Hepimizin öğreneceği çok şey var.
Ama maskesiz sokağa çıkmadığımız, mesafeli olduğumuz şu günlerde bu film bana iyi geldi.
Hele tanıdıklar olunca...
Mesaj da “sevgi var, mesafe yok” olunca daha çok sevdim.
Şu sosyal medya
YA arkadaş...
Bilgisayarının başına geçince başka biri oluyorsun.
Bir cümleden bambaşka bir yere gidip, sonra da geri dönemiyorsun.
Okuduğunu anlamıyorsun, zaten anlamak istemiyorsun.
Klavye önünde cesur yürek olurken, insanın karşısına geçince kuzu bile olamıyorsun.
O yüzden;
Elbette sosyal medyasız kalma ama buradaki ruh haline göre de hayatını şekillendirme, diyorum.
Ve arada sosyal medya detoksu öneriyorum.
Anketlerin aksine
farklı görüşteyim
HARVARD Üniversitesi tarafından yapılan araştırmaya göre, çalışanların yüzde 81’i ya ofise geri dönmek istemiyor ya da esnek bir çalışma programı tercih ediyormuş. Yüzde 27’si tam zamanlı olarak uzaktan çalışmak istediğini söylemiş.
Araştırmaya göre ofise iki ya da üç gün gitmek isteyenlerin oranı ise yüzde 61’miş.
Önce sağlık diyenlerin oranı da yüzde 71 olmuş.

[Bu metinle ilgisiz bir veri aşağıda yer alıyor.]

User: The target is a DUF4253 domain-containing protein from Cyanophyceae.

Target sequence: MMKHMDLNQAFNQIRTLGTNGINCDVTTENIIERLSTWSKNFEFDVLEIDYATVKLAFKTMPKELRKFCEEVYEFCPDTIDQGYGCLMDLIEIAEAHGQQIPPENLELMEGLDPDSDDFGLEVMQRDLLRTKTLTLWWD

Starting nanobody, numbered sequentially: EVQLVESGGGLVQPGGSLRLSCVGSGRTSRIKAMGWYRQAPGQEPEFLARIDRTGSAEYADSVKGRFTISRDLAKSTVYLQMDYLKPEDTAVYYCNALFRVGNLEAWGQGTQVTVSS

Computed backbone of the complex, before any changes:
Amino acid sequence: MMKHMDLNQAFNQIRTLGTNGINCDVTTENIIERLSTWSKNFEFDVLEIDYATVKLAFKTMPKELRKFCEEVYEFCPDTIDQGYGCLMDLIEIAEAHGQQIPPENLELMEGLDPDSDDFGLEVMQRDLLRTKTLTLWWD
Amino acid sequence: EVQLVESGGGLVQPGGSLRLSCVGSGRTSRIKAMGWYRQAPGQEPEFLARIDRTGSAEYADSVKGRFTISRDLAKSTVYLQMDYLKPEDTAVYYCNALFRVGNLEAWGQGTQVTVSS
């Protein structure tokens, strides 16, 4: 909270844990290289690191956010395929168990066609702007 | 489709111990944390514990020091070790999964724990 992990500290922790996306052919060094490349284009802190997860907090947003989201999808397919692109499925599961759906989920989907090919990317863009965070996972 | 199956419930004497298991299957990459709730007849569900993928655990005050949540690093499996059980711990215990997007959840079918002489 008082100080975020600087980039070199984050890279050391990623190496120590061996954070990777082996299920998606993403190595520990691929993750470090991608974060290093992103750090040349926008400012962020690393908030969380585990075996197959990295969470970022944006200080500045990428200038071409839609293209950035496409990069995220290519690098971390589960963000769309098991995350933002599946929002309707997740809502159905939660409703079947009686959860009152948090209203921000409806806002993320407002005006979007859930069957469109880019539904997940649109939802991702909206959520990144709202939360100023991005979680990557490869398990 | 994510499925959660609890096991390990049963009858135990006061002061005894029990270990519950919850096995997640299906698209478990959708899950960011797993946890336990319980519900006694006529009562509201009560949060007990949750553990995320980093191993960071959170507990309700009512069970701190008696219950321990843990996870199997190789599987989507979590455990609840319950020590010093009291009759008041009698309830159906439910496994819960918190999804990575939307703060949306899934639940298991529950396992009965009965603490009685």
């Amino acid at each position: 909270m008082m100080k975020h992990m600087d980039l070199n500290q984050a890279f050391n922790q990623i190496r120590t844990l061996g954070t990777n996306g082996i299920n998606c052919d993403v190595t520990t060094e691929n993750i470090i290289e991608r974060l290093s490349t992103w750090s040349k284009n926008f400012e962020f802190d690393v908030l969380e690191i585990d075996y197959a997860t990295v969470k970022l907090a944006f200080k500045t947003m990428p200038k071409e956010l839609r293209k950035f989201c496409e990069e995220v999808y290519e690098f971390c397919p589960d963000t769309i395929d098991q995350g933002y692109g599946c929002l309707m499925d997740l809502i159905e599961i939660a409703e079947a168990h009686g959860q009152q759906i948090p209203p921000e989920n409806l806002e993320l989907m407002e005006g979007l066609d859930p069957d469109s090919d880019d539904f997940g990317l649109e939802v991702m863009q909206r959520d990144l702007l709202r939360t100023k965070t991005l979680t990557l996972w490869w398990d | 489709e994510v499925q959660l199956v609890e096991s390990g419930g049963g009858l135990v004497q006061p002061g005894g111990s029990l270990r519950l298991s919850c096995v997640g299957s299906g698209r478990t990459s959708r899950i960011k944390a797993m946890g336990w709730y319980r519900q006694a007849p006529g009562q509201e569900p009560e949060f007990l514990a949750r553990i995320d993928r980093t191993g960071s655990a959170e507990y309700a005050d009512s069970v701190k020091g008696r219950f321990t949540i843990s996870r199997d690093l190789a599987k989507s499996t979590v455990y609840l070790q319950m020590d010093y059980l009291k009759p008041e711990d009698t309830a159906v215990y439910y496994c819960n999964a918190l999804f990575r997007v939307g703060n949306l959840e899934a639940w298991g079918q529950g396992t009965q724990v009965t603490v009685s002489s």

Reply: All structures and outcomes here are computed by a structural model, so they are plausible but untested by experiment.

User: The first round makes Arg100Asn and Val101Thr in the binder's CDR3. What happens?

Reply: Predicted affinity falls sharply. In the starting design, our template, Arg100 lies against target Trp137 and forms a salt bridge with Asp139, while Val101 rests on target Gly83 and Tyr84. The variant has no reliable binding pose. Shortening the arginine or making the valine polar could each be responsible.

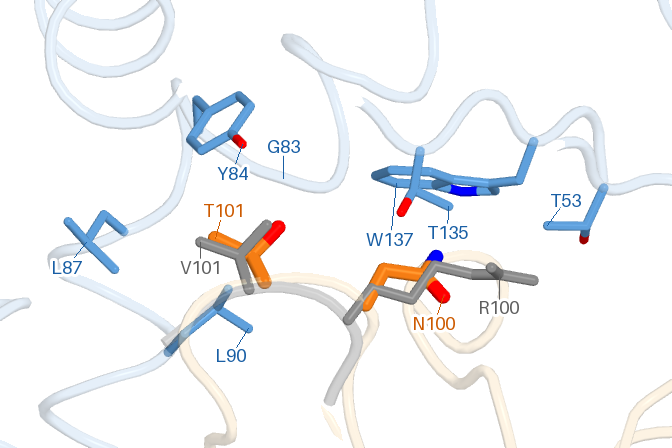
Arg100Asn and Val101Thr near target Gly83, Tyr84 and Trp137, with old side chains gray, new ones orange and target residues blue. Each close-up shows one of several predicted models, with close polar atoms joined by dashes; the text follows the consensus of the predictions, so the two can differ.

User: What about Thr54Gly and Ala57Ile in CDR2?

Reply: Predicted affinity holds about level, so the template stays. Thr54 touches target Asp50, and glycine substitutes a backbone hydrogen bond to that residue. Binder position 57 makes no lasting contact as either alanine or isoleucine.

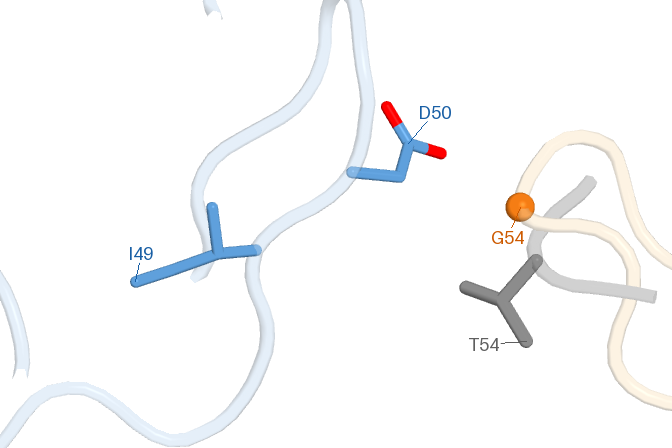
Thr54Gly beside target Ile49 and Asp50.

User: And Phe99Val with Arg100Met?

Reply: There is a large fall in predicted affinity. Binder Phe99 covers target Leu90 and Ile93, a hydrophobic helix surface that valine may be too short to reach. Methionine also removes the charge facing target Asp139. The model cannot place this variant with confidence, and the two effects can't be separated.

Katılımcıların sadece yüzde 18’i tam zamanlı çalışmayı benimseyerek ofise dönmek istiyor. Çalışanların yüzde 51’i aşı olmadan ofise gitmek istemediğini ifade ederken, yüzde 71’i aşılama sürecinin tamamen biteceği güne kadar ofise dönme konusunda tereddütlü olduğunu ifade ediyormuş.
Yüzde 33’ü evden verimli çalıştığını düşünüyormuş.
Araştırmalara, bilimsel çalışmalara elbette sonsuz saygım var.
Ama şunu çok iyi biliyorum.
Evden çalışma bazı sektörler ve kadrolar dışında olmaz, olamaz.
Kimse “Evde verimli çalışıyorum” filan demesin.
Evde verimli de çalışılmaz.
Çünkü hayat matematik değildir.
İş hayatı da öyledir.
Sosyalleşmeden, iş arkadaşlığı geliştirmeden, fikir sörfü yapmadan bu işler olmaz.
O yüzden ben ısrarla söylüyorum.
Bu pandemi geçer, belki biraz küçülerek insanlar ofislerine geri döner.
Niye şaşırıyoruz ki
BODRUM trafiğini gördüm.
Arkadaşlarım da Bodrum’dan arayarak sıkışıklığı, yoğunluğu söylediler.
Peki ne bekliyorduk?
İmkanı olan insanlar evlerine gitmesinler mi?
17 gün uzun bir süre...
Zaten birçok kişi yazlıklarından geri dönmedi.
Yine imkanı olanlar yazlıklarından çalışmayı tercih ettiler.
Bundan sonra da böyle olacak.
Yıllardır uyarıyorum ve söylüyorum.
Bodrum, Marmaris, Çeşme gibi turistik yerler artık bir şehir görüntüsüne girdi.
Nüfus artıyor, insanların beklentileri de öyle...
Yeni konutlar, siteler yapıldı, yapılıyor.
Önemli olan bu süreci görüp altyapıları kuvvetlendirmekti.
Hep yazdım.
Mevcut bütçeleriyle buraları yönetmek gerçekten zor.
Yazları milyonu geçen nüfuslar oluyor.
Örneğin Bodrum bağlı olduğu Muğla’nın kat ve kat üzerinde bir nüfusa sahip...
Artık markalaşmış turizm ilçelerimiz için farklı bir bütçelenme ya da altyapı hizmetleri için formüller geliştirmek zorundayız.
Bodrum’u gördünüz.
Belediye Başkanı Ahmet Aras bile “Bodrum’da kaos var” diyor.
30 – 40 yıl önce yazları insanların huzur bulmaya gittiği ilçe, artık çevre yolu hatta çevre yolları isteyen bir turizm merkezi haline gelmiş durumda.
Kimse görüntülere, fotoğraflara bakarak şaşırmasın.